A student activist who was present at last week’s protests told IPS that people are a lot angrier than before. “During last year’s gatherings, no matter how much the plainclothes, Basiji, and police forces beat up the people, they wouldn’t reciprocate. But during the recent two protests, people are determined to react in kind whenever the police engage in violence and beatings,” he said.
Opposition leaders and political groups generally encourage their supporters and protesters to refrain from acts of violence. But many now argue that reciprocal actions are self-defense.
Though Iran’s Interior Ministry routinely denies assembly permits for the protesters, over the past week dozens of pro-government forces have been gathering in front of Karroubi’s home and heckling and verbally abusing him.
While the head of the judiciary announced last week that arresting the opposition leaders is not in the best interests of the regime, it appears that Iran’s radical security forces are striving to incite the pro-government forces toward serious confrontation.
“[Even though it looked like] there was a military coup in progress, compared to before, it seemed like people were more motivated to show up. The cars honked their horns non-stop in order to show their support of the protesters. At night, people chant ‘Allahu Akbar’ in the dark to express their protest; this used to be the symbol of people’s protests against the shah,” one young eyewitness to the protests told IPS.
“Returning home from the university, I saw hundreds of police officers inside the squares and intersections between Enghelab Square and Shahrak-e Gharb, who were armed with Kalashnikov rifles. Vehicles carrying Special Guards were going from one side of the city to another. People were very excited, but they were constantly fearful that the police might start shooting randomly and kill someone,” said another student activist who was present during Monday’s protests.
During the Feb. 14 demonstrations, Sane Jaleh and Mohammad Mokhtari, two young protesters, were killed, and according to reports, hundreds of people were arrested. Some news sources report that one person was killed during the protests in Shiraz.

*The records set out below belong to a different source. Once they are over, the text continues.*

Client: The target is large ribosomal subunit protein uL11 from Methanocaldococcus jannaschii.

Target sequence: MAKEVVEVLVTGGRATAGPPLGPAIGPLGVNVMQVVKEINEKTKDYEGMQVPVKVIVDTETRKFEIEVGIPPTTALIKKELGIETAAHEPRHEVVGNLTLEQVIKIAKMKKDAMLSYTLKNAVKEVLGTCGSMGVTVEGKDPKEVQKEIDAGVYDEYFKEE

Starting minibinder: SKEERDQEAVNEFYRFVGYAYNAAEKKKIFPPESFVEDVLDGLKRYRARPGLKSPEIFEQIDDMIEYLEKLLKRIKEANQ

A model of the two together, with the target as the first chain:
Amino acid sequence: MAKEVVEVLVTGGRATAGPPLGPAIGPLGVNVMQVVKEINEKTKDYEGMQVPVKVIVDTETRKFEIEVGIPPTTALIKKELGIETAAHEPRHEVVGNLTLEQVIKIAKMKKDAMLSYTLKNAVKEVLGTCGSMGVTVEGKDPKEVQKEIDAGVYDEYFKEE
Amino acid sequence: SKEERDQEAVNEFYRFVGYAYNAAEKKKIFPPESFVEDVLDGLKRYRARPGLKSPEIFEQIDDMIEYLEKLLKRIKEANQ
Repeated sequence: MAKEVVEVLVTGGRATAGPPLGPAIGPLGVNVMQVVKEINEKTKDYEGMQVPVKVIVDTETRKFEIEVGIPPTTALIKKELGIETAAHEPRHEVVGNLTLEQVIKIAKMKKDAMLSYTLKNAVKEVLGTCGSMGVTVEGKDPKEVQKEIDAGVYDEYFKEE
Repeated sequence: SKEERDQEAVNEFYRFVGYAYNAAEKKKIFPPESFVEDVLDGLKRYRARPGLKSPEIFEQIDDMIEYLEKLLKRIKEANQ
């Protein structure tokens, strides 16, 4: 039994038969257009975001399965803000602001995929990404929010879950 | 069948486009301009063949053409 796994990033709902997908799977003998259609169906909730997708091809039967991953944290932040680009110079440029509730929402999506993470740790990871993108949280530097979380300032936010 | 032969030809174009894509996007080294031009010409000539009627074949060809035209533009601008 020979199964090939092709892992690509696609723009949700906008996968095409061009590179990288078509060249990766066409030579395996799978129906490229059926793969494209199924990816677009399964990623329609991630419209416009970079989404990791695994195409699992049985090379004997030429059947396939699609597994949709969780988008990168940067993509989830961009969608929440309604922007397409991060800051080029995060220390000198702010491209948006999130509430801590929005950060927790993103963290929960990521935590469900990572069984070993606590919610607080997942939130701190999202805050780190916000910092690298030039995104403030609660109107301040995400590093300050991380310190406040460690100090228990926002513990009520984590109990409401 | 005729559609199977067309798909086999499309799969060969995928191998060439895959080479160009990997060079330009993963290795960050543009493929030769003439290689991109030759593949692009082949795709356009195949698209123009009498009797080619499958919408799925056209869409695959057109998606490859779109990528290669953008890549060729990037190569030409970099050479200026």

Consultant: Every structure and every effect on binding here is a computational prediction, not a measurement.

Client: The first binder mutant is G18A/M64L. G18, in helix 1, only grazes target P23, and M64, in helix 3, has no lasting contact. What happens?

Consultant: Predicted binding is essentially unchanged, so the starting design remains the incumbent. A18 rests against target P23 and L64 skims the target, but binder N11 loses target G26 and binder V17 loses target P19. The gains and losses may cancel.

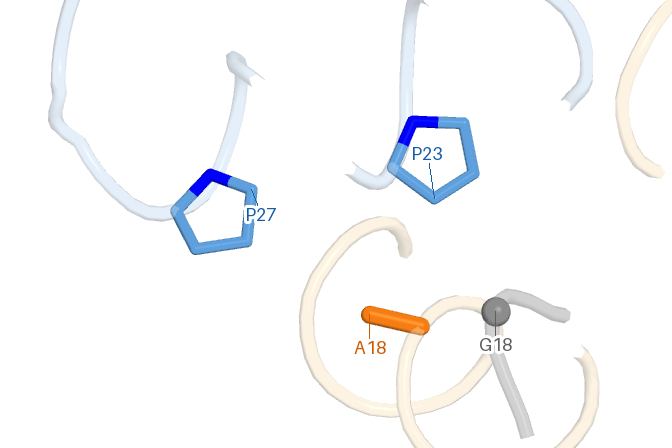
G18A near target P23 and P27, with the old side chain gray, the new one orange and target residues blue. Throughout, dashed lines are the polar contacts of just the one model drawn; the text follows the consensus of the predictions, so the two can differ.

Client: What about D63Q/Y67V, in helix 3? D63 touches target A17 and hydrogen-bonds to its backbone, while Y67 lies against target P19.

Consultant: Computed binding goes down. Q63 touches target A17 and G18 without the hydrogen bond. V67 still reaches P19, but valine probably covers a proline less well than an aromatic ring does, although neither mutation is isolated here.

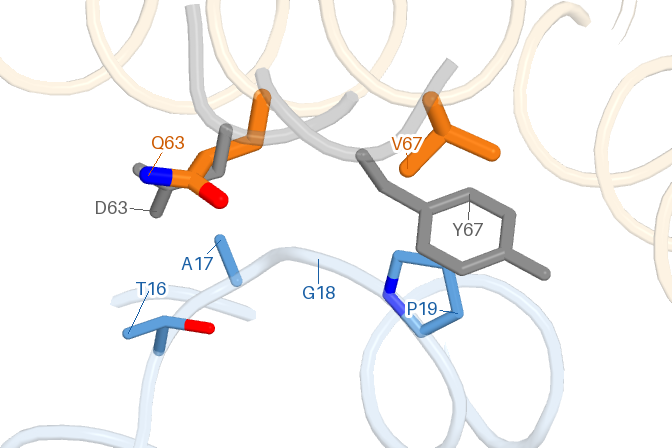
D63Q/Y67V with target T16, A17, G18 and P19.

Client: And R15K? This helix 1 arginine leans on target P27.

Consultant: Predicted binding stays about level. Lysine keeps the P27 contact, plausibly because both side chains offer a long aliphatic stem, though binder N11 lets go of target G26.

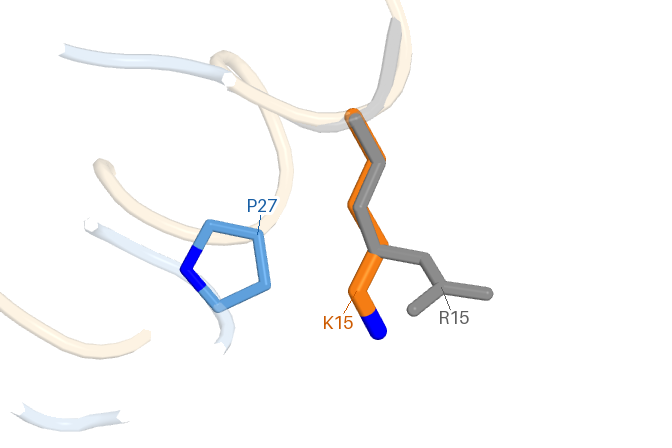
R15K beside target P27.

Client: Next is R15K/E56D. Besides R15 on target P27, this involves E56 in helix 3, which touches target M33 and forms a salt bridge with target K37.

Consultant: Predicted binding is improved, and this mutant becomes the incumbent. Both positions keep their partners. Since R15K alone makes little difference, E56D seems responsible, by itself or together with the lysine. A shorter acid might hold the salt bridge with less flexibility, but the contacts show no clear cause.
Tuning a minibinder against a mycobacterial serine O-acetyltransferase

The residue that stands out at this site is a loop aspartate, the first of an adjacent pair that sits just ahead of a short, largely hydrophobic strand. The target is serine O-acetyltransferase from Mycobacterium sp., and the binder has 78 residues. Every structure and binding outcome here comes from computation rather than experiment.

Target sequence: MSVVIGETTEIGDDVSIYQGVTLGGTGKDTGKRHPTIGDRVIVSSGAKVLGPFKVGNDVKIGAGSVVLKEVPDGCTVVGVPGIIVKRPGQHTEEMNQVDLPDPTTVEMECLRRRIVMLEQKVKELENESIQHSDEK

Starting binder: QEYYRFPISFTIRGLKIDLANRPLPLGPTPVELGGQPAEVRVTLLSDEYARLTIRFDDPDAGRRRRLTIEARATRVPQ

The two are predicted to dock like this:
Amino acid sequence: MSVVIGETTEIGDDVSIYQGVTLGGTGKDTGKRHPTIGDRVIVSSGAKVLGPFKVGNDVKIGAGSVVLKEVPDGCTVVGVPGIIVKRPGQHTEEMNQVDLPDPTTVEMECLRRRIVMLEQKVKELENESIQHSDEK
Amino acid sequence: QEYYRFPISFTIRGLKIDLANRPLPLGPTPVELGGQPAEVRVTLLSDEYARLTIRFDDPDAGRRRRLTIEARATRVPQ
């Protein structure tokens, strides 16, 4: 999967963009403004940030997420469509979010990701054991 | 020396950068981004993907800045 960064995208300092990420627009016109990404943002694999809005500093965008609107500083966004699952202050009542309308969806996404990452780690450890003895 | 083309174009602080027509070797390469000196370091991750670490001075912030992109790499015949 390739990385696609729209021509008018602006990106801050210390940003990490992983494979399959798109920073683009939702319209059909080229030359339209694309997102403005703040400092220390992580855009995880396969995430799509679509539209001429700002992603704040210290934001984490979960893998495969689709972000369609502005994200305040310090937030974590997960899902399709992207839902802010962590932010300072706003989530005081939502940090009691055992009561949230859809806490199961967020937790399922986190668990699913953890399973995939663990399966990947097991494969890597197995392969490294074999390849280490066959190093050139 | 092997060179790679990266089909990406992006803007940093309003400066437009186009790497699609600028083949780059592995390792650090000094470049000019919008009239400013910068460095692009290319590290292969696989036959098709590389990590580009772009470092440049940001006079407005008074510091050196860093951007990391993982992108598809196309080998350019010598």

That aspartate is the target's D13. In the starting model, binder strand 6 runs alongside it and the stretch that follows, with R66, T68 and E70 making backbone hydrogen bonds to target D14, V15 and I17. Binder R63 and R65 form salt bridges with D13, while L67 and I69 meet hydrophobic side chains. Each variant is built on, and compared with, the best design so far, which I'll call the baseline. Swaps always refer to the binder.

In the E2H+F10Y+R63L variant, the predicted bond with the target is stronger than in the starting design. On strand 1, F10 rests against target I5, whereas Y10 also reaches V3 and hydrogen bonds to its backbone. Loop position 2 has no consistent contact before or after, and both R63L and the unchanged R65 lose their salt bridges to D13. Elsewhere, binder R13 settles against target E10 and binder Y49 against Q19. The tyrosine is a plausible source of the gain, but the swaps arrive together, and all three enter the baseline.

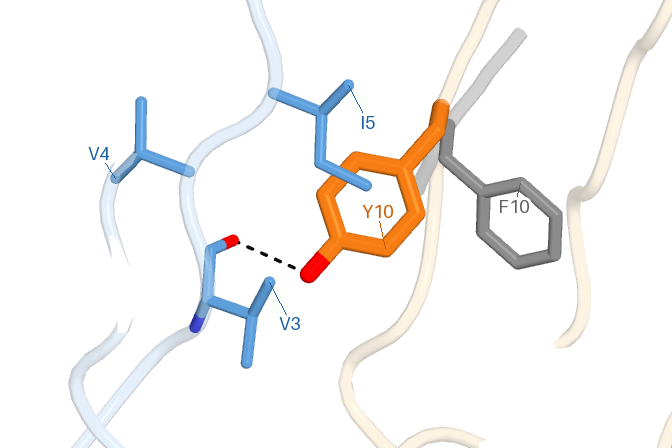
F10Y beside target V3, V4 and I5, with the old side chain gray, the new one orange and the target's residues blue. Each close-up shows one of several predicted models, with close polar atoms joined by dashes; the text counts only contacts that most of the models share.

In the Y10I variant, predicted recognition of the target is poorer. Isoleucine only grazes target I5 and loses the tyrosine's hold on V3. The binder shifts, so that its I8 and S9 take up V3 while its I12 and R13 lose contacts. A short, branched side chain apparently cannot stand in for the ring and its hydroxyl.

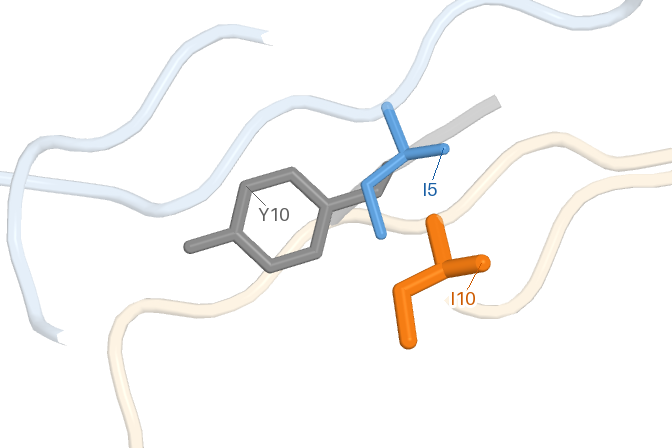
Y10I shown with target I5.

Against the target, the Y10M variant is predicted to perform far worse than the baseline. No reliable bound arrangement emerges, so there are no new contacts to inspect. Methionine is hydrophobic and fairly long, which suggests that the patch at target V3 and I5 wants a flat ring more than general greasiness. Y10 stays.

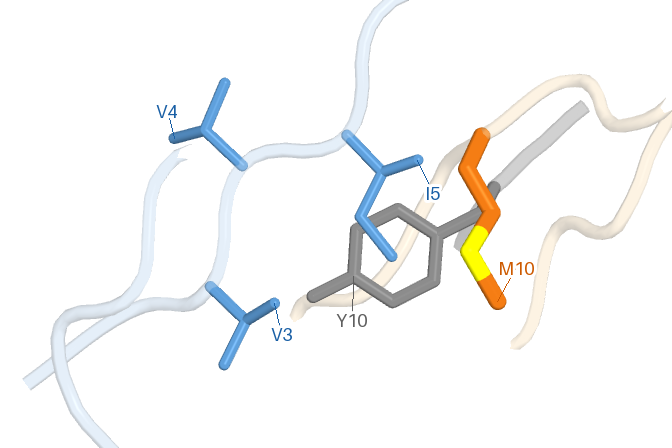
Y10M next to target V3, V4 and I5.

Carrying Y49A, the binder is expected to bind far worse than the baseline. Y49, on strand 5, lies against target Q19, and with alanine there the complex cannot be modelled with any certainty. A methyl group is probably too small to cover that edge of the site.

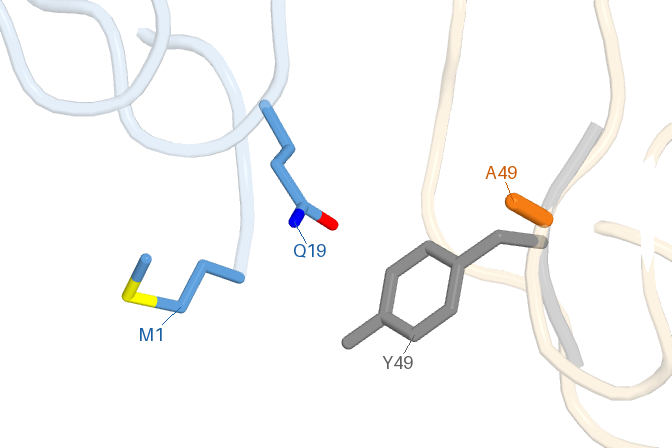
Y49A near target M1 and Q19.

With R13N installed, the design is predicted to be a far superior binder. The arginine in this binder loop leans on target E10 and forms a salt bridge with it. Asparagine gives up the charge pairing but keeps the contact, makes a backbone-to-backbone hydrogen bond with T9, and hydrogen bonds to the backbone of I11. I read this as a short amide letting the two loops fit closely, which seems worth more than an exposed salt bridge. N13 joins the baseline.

“According to the constitution of the Islamic Republic of Iran, so long as they do not include carrying arms or contradict Islamic principles, demonstrations are allowed and do not require permits from any authorities or organizations,” Shirin Ebadi, the 2003 Nobel Peace Laureate and a prominent Iranian human rights lawyer, told IPS.
“The most important duty of the government is to safeguard its citizens’ security, and therefore when citizens demonstrate completely peacefully, and have already announced the route the demonstration would take, if something should happen to them, the government is directly responsible for it,” she said. “The government is responsible for the bloodshed.”
Meanwhile, the government seems to be using ever more brutal and sophisticated methods to keep its opponents at home.
One of the demonstrators said that he observed that many of the people who attended the Feb. 14 protests suffered symptoms such as vomiting blood and severe pain in their hands and legs to the point of becoming unable to move.
The source said a physician who treated the ill believed
that substances were added to the tear gas used against the
protesters in order to distort the balance of potassium and
magnesium in their blood, and this could have harmful long-term effects.